Christian Feldmann from Bitmovin starts by looking at four of the current codecs, AVC, HEVC, VP9 and AV1. VP9 isn’t often heard about in traditional broadcast circles, but it’s relatively well used online as it’s supported on Android phones and brings bitrate savings over AVC. Google use VP9 on Youtube for compatible players and see a higher retention rate. Netflix and Twitch also use it. AV1 is also in use by the tech giants, though its use outside of those who built it (Netflix, Facebook etc.) is not yet apparent. Christian looks at the compatibility of the codecs, hardware decoding, efficiency and cost.
Looking now at the other upcoming MPEG codecs, Christian examines MPEG-5 Essential Video Coding (EVC) which has two profiles: Baseline and Main. The baseline profile only uses technologies which are old enough to be outside of patent claims. This allows you to use the codec without the concern that you may be asked for a fee from a patent holder who comes out of the woodwork. The main profile, however, does have patented technology and performs better. Businesses which wish to use this codec can then pay licences but if an unexpected patent holder appears, each individual tool in the codec can be disabled, allowing you to protect continue using, albeit without that technology. Whilst it is a shame that patents are so difficult to account for, this shows MPEG has taken seriously the situation with HEVC which famously has hundreds of licensable patents with over a third of eligible companies not part of a patent pool. EVC performs 32% better than AVC using the baseline profile and 25% better than HEVC with the main profile.

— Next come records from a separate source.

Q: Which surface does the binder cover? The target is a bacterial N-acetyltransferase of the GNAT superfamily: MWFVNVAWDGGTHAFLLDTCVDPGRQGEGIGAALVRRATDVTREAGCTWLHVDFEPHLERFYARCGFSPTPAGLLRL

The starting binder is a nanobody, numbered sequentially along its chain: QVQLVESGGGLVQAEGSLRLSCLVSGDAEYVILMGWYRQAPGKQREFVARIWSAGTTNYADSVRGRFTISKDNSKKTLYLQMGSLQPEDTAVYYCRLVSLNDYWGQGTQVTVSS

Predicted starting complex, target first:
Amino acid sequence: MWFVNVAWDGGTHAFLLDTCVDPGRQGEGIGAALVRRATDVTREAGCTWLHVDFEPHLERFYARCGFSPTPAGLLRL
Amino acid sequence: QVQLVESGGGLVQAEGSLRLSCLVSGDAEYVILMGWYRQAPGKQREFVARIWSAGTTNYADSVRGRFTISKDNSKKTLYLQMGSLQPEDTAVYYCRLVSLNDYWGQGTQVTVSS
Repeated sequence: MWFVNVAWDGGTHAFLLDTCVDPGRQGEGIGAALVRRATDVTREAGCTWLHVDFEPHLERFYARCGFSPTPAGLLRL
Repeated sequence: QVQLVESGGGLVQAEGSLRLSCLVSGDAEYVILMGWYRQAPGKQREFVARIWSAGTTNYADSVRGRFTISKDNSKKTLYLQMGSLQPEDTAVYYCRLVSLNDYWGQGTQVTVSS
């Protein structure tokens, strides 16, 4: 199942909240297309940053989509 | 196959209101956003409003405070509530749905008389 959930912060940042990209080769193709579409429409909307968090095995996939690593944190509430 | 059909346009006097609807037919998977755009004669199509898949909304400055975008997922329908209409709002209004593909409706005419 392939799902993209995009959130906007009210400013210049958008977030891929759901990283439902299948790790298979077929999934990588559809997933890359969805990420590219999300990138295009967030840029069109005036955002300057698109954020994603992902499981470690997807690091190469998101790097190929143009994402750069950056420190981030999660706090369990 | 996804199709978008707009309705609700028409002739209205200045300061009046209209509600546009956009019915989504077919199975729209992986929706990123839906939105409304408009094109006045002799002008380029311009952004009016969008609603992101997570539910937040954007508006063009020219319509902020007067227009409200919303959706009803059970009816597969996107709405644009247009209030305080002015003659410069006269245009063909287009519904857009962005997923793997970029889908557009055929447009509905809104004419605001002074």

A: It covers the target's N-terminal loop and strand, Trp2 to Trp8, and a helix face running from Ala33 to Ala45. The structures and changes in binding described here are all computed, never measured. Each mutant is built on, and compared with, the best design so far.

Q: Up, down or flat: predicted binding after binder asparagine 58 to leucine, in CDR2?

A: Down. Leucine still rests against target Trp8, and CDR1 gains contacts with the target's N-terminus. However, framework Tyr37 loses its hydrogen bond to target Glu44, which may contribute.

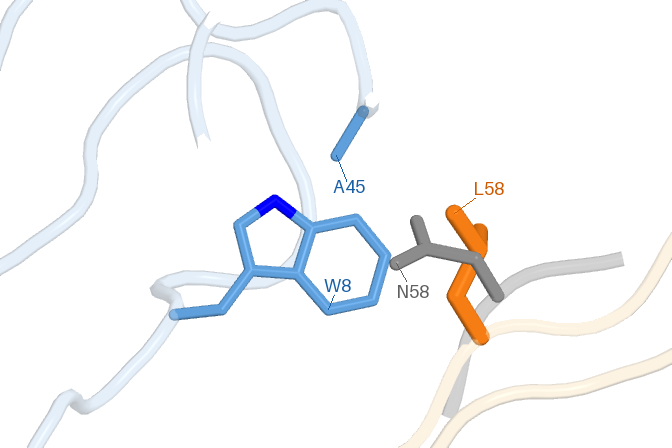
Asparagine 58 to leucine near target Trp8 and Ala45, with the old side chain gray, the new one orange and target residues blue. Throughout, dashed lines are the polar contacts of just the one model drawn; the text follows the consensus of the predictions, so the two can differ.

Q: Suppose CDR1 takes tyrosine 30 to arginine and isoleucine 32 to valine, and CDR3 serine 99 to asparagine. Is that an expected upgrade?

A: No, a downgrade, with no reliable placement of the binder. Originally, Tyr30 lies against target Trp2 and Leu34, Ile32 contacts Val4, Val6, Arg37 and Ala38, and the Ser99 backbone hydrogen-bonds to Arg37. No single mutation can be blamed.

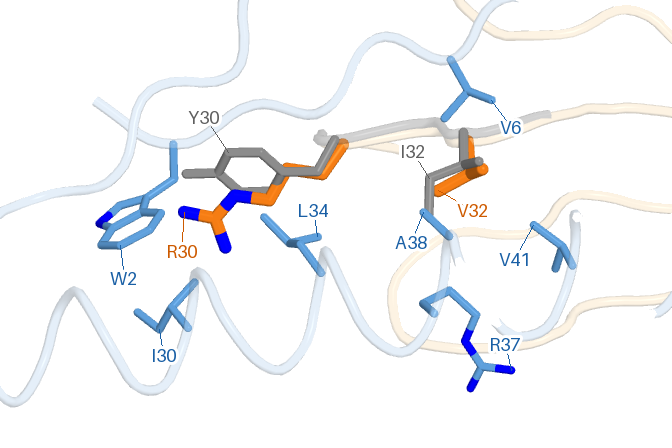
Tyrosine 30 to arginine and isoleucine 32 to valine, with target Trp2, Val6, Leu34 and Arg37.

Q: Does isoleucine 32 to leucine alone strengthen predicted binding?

Next under the magnifying glass is Low Complexity Enhancement Video Coding (LCEVC). We’ve already heard about this on The Broadcast Knowledge from Guido, CEO of V-Nova who gave a deeper look at Demuxed 2019 and more recently at Streaming Media West. Whilst those are detailed talks, this is a great overview of the technology which is actually a hybrid approach to encoding. It allows you to take any existing codec such as AVC, AV1 etc. and put LCEVC on top of it. Using both together allows you to run your base encoder at a lower resolution (say HD instead of UHD) and then deliver to the decoder this low-resolution encode plus a small stream of enhancement information which the decoder uses to bring the video back up to size and add back in the missing detail. The big win here, as the name indicates, is that this method is very flexible and can take advantage of all sorts of available computing power in embedded technology as and in servers. In set-top boxes, parts of the SoC which aren’t used can be put to use. In phones, both the onboard HEVC decoding chip and the CPU can be used. It’s also useful in for automated workflows as the base codec stream is smaller and hence easier to decode, plus the enhancement information concentrates on the edges of objects so can be used on its own by AI/machine learning algorithms to more readily analyse video footage. Encoding time drops by over a third for AVC and EVC.

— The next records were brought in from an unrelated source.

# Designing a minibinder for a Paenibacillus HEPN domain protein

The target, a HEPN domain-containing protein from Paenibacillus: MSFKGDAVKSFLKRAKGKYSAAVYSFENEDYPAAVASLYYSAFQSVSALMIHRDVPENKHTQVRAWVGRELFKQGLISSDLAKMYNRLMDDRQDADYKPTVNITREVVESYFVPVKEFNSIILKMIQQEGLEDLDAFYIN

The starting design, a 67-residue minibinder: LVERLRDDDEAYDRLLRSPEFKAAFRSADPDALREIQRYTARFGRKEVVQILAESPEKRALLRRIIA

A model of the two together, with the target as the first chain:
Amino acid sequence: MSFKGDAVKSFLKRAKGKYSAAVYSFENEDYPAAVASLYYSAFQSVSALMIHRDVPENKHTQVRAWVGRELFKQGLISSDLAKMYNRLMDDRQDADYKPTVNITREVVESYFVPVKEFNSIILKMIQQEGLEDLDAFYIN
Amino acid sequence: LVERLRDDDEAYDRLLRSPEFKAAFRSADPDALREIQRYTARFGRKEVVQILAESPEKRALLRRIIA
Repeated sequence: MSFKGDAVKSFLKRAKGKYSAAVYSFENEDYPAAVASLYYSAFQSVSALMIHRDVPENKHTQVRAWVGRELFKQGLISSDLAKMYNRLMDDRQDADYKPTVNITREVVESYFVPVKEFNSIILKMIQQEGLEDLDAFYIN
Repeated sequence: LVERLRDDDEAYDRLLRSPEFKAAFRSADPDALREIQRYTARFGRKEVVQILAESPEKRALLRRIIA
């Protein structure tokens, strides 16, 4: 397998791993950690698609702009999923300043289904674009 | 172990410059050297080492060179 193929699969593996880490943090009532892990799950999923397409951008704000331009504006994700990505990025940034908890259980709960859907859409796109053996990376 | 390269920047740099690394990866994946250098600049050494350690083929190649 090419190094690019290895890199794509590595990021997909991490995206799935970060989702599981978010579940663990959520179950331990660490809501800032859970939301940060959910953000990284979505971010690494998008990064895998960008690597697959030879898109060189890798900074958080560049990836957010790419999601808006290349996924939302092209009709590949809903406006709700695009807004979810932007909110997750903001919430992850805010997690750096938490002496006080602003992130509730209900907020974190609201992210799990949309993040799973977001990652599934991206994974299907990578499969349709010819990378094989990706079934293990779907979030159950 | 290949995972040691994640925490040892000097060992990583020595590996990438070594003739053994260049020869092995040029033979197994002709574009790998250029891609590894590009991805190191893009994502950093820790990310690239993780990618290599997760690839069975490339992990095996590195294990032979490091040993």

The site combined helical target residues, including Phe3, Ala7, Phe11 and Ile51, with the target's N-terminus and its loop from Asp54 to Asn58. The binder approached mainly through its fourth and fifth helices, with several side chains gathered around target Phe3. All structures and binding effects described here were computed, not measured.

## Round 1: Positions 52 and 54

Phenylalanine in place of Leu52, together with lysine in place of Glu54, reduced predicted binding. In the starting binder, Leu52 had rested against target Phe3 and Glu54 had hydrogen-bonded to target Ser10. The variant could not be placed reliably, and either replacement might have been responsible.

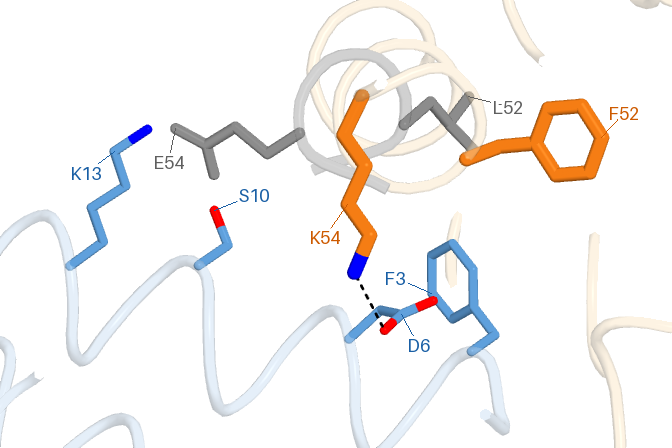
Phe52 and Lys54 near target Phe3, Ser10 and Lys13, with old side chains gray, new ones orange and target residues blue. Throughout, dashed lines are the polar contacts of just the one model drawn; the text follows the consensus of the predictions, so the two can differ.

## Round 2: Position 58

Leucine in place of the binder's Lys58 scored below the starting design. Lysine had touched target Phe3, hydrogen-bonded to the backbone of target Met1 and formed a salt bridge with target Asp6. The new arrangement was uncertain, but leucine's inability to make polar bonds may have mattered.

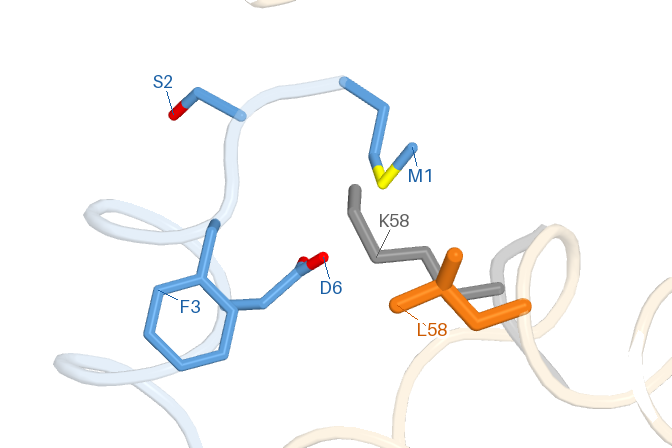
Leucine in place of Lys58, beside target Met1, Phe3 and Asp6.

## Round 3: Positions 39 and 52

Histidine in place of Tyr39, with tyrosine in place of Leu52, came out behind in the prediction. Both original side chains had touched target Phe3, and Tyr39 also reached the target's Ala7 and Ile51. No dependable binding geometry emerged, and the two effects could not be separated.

Now, Christian looks at the codec-du-jour, Versatile Video Codec (VVC), explaining that its enhancements over HEVC come not just from bitrate improvements but techniques which better encode screen content (i.e. computer games), allow for better 360 degree video and reduce delay. Subjective results show up to 50% improvement. For more detail on VVC, check out this talk from Microsoft’s Gary Sullivan.
The talk finishes with answers so audience questions: Which will be the winner, what future device & hardware support will be and which is best for real-time streaming.